Perpetrator Studies Network

Bibliography

“Legacies of Authoritarianism: Brazilian Torturers’ and Murderers’ Reformulation of Memory” by Martha K. Huggins

This article is based on interviews conducted with fourteen members of the Brazilian police force who were active during the military rule in Brazil lasting from 1964 to 1985. During this time, members of the police force used notoriously violent torture and murder tactics. The interviewees were asked about their lives and jobs during the military rule, and thus were eased into talking about their crimes. The fourteen interviewees were established as having been part of the police brutality through either being mentioned on human rights lists of known perpetrators, being identified by associates as having participated in police violence, being connected to other known perpetrators, or through their own confession. Criminologist Huggins establishes four discursive strategies used by the interviewees for explanations their use of violence. The first is to diffuse responsibility, assigning responsibility to others, the situation, or no one in particular. The second is blaming individuals, policemen that had a momentary lapse in judgment, “bad” policemen that used violence for fun, or victims that deserved the torture. The third is just cause, claiming violence was permitted in the cause of national security. The fourth is professionalism, which separates actions done in the name of the job from the individual. 

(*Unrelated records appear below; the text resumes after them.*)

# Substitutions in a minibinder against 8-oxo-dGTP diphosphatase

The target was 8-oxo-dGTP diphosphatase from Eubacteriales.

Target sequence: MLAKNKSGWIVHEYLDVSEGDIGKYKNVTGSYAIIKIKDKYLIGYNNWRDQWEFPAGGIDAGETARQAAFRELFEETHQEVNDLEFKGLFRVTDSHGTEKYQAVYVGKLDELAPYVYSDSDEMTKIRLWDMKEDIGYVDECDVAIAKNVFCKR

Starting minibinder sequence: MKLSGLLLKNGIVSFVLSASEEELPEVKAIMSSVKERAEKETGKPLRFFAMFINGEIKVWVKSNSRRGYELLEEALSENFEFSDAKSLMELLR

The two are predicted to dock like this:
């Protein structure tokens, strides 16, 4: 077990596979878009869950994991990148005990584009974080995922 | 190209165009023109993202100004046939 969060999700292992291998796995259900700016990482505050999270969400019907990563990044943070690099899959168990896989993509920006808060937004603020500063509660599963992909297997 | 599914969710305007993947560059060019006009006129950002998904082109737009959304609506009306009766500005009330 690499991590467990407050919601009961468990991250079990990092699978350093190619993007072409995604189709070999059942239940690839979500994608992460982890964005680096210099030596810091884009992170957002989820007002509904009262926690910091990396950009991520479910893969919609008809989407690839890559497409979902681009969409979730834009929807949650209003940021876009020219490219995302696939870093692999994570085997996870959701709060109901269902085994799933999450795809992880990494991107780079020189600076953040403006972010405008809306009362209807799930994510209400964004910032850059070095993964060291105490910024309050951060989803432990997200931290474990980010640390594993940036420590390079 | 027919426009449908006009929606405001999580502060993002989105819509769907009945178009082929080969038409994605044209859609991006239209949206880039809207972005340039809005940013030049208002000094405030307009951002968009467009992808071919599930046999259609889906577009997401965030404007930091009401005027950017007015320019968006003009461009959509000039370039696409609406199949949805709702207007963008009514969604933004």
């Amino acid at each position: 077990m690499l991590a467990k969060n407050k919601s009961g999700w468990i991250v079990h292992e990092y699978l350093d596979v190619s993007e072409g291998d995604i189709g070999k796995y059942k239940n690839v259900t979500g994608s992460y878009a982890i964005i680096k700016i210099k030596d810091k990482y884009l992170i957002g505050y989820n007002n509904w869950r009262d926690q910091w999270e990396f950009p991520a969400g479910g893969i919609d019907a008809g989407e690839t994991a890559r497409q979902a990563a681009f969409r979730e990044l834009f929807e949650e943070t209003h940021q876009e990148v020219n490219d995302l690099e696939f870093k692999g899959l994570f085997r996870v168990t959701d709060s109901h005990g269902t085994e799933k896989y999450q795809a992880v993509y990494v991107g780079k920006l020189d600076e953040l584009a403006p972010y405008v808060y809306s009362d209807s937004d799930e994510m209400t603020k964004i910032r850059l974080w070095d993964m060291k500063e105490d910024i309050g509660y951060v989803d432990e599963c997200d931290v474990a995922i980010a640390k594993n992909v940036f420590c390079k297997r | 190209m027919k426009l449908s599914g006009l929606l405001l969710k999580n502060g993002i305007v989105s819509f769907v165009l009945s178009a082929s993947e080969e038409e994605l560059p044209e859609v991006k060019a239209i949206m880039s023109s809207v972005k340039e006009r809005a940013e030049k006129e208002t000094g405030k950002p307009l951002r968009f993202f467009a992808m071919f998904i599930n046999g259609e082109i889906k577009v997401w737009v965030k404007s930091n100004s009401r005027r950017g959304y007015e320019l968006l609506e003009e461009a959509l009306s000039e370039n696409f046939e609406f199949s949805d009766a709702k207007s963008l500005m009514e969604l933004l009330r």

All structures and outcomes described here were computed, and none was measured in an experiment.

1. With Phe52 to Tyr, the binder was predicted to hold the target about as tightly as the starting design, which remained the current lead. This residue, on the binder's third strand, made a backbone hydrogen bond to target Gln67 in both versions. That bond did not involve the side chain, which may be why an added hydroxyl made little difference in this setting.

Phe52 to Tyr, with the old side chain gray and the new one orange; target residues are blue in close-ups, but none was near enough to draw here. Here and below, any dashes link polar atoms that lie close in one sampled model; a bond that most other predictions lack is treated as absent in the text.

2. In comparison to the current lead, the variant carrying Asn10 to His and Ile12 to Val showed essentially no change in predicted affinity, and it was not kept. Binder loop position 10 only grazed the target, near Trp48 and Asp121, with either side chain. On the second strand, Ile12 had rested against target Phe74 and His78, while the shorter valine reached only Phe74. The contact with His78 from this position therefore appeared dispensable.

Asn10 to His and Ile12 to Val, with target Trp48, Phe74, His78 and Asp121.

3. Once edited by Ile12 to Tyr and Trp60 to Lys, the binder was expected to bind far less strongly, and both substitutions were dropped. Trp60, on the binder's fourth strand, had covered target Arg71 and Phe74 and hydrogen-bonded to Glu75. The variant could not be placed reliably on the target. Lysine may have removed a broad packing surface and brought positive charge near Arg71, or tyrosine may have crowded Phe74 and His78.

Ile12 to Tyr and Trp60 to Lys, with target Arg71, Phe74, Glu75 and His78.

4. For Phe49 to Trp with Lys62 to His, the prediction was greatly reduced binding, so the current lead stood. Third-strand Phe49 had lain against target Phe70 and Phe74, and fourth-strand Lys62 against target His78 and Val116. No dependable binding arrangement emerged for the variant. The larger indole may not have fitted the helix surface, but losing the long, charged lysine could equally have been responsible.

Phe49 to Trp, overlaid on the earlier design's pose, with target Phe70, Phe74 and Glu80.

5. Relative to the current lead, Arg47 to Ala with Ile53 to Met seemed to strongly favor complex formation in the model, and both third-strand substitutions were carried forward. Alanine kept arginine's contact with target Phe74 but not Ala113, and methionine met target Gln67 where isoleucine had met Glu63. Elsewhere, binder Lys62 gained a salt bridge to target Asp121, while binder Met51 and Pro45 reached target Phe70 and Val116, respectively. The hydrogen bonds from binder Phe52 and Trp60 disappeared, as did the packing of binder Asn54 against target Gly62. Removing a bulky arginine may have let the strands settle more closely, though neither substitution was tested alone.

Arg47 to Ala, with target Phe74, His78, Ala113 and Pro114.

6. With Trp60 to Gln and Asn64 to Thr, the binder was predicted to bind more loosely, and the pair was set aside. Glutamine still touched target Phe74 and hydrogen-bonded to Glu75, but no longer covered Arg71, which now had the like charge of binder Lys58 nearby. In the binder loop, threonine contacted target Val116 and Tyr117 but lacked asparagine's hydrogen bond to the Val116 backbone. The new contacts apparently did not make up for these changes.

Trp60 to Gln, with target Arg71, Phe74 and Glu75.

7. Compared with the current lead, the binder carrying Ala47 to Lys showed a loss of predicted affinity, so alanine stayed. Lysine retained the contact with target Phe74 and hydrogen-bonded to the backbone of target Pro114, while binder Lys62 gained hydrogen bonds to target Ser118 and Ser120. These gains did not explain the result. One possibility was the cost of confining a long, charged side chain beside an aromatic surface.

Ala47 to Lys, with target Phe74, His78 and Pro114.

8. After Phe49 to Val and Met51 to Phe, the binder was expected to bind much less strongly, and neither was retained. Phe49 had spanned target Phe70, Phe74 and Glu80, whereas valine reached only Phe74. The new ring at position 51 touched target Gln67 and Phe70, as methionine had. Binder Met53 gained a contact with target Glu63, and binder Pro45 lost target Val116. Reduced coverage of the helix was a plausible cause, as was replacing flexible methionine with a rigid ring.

According to Huggins, the first three of these are embodied reasonings, while professionalism is disembodied – putting the responsibility on a system rather than a person. Huggins argues that perpetrators’ explanations often follow a discourse that they believe is favorable in contemporary society, thereby hoping to gain more understanding or acceptance. They distinguish between three forms of police violence: acceptable, not acceptable but understandable, and unacceptable. The first is a violence only used in the name of the state, the second considered a lapse of judgment, and the third violence for pleasure. What she deducts from the interviews is that professionalism is becoming a more frequently used explanation than for example just cause. She argues that this shift from embodied to disembodied explanations for legitimizing police violence grows in justifying or even perpetuating police abuse of power.

Author of this entry: Dagmar Nan

Huggins, Martha K. “Legacies of Authoritarianism: Brazilian Torturers’ and Murderers’ Reformulation of Memory.” Latin American Perspectives, vol. 27, no. 2, 2000, pp. 57-78.